Task prompt: Pull out every line below holding the word "orange".

-------

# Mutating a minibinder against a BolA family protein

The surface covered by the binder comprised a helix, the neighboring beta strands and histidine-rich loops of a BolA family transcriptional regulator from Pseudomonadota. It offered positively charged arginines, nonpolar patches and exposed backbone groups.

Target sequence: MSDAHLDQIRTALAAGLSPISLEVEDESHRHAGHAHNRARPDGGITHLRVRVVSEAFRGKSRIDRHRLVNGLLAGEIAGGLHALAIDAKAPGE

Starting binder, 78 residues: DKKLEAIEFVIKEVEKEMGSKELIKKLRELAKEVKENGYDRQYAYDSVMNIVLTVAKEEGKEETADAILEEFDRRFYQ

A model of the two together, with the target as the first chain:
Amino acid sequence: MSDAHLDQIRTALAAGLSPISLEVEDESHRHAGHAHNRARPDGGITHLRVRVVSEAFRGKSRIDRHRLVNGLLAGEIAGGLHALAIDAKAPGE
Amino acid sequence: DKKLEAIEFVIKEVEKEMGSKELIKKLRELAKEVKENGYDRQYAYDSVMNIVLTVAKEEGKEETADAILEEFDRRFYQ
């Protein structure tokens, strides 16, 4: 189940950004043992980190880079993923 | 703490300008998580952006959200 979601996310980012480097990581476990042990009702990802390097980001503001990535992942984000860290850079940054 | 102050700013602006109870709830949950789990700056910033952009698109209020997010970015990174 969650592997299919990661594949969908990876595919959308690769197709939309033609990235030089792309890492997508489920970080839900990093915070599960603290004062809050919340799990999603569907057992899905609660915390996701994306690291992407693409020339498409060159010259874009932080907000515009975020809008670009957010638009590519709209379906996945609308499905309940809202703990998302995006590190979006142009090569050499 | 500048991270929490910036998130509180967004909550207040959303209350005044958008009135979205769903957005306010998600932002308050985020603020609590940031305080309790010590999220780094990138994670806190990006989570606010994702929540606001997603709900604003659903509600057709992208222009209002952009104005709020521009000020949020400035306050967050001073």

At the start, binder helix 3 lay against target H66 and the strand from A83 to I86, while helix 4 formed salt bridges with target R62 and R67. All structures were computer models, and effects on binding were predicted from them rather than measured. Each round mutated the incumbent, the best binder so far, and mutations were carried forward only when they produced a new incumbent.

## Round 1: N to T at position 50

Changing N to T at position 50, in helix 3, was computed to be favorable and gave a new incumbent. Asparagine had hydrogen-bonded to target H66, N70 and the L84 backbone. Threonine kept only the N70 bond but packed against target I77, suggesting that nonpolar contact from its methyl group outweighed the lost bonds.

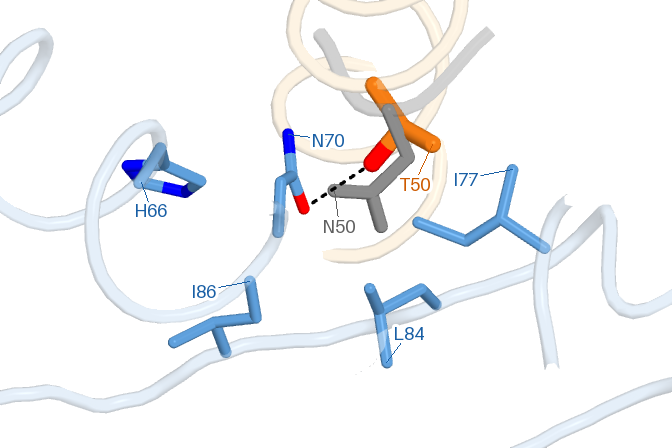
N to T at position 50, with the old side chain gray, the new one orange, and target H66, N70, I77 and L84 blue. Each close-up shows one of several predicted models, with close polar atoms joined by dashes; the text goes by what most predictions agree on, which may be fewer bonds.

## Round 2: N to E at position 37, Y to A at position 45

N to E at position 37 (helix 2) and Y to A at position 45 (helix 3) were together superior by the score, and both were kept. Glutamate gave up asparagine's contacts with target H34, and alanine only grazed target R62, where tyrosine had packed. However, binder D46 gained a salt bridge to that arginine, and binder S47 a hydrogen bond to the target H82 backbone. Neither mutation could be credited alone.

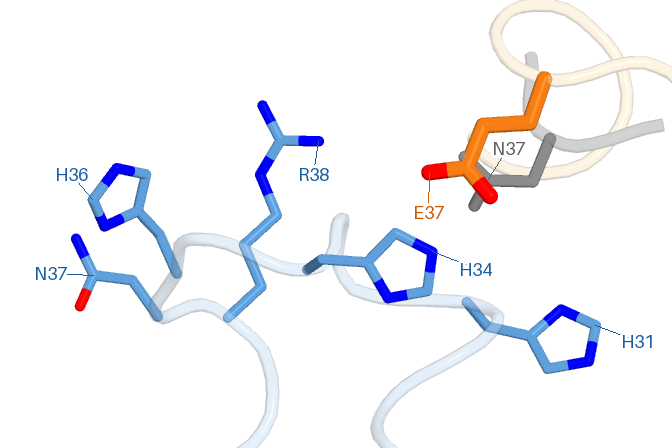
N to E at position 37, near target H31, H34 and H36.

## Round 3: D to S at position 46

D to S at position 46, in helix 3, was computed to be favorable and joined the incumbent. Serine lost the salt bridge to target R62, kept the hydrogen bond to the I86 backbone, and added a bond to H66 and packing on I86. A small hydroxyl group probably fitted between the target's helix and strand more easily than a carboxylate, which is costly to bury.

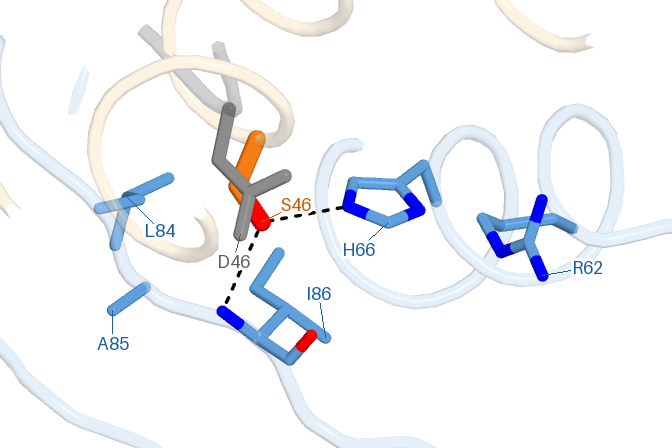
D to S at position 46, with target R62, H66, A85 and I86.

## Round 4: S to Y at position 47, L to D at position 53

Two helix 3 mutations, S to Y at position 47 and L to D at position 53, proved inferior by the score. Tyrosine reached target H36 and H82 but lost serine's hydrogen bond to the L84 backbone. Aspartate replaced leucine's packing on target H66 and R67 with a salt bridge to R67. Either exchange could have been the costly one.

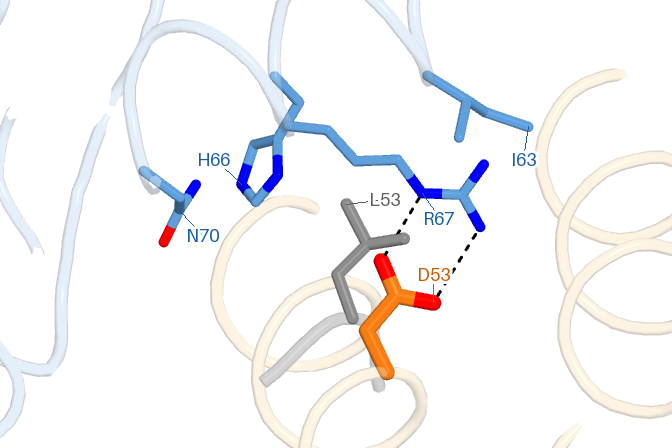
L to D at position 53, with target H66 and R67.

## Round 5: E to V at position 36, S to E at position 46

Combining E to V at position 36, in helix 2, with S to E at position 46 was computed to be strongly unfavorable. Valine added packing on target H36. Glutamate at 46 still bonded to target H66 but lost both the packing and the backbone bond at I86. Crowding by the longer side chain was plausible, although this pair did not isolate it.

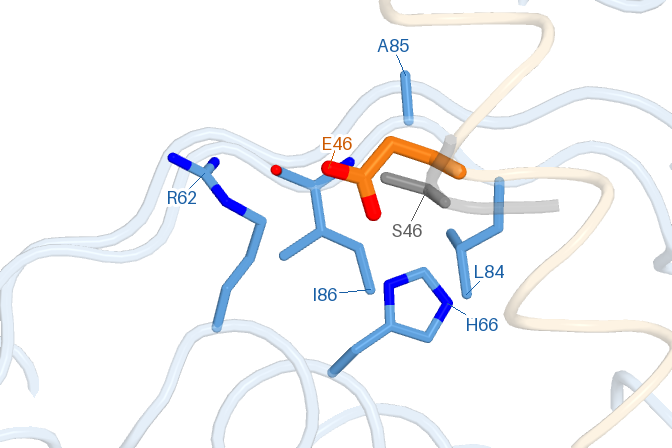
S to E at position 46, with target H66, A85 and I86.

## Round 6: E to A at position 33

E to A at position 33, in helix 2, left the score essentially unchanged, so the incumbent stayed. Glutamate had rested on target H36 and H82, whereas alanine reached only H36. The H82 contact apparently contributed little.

-------

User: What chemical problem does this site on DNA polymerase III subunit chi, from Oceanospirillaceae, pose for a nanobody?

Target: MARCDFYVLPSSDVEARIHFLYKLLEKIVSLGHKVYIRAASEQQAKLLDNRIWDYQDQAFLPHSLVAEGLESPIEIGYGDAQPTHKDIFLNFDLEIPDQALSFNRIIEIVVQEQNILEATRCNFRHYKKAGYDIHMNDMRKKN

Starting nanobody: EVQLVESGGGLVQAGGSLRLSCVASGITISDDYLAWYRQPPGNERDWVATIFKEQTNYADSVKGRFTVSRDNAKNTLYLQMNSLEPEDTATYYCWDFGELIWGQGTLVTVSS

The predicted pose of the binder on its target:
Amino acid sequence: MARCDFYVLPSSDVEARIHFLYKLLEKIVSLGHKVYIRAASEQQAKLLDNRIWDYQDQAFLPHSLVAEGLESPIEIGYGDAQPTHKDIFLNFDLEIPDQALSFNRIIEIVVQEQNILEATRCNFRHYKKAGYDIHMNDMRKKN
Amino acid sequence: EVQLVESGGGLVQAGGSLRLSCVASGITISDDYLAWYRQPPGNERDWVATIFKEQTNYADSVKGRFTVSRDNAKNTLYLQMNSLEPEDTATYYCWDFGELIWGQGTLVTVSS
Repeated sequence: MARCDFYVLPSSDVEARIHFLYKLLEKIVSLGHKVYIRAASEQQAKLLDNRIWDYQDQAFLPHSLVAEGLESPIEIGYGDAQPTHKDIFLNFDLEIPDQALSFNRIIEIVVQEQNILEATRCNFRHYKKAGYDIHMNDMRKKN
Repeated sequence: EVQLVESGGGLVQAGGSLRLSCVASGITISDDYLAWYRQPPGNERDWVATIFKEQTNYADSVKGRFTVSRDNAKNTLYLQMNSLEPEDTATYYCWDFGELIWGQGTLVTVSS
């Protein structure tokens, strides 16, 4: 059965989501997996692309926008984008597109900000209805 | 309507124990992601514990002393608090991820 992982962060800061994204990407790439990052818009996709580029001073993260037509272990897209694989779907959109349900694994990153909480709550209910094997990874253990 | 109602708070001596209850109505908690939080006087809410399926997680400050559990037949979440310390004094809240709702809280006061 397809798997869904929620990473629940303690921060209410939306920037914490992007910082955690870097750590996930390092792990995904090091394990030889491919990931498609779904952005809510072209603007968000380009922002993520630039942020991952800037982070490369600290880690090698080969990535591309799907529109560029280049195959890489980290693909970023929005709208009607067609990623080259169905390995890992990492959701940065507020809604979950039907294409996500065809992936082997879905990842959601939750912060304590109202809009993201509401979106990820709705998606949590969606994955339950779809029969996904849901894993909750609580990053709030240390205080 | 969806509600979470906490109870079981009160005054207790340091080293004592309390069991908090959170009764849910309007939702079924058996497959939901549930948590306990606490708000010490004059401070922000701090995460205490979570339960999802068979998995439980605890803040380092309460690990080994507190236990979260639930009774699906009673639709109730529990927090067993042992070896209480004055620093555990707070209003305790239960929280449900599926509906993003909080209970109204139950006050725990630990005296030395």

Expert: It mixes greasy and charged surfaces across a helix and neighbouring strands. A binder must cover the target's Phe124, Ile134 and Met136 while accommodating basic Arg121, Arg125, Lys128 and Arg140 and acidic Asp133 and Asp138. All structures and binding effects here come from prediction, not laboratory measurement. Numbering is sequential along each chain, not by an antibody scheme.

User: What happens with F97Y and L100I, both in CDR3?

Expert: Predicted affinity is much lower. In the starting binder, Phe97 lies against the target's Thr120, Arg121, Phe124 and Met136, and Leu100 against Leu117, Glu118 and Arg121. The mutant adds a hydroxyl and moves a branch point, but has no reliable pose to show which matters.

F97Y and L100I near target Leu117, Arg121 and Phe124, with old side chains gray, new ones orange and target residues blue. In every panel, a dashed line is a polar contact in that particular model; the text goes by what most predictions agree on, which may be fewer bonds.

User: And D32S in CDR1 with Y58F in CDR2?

-------

Solved exercise:
N to T at position 50, with the old side chain gray, the new one orange, and target H66, N70, I77 and L84 blue. Each close-up shows one of several predicted models, with close polar atoms joined by dashes; the text goes by what most predictions agree on, which may be fewer bonds.
F97Y and L100I near target Leu117, Arg121 and Phe124, with old side chains gray, new ones orange and target residues blue. In every panel, a dashed line is a polar contact in that particular model; the text goes by what most predictions agree on, which may be fewer bonds.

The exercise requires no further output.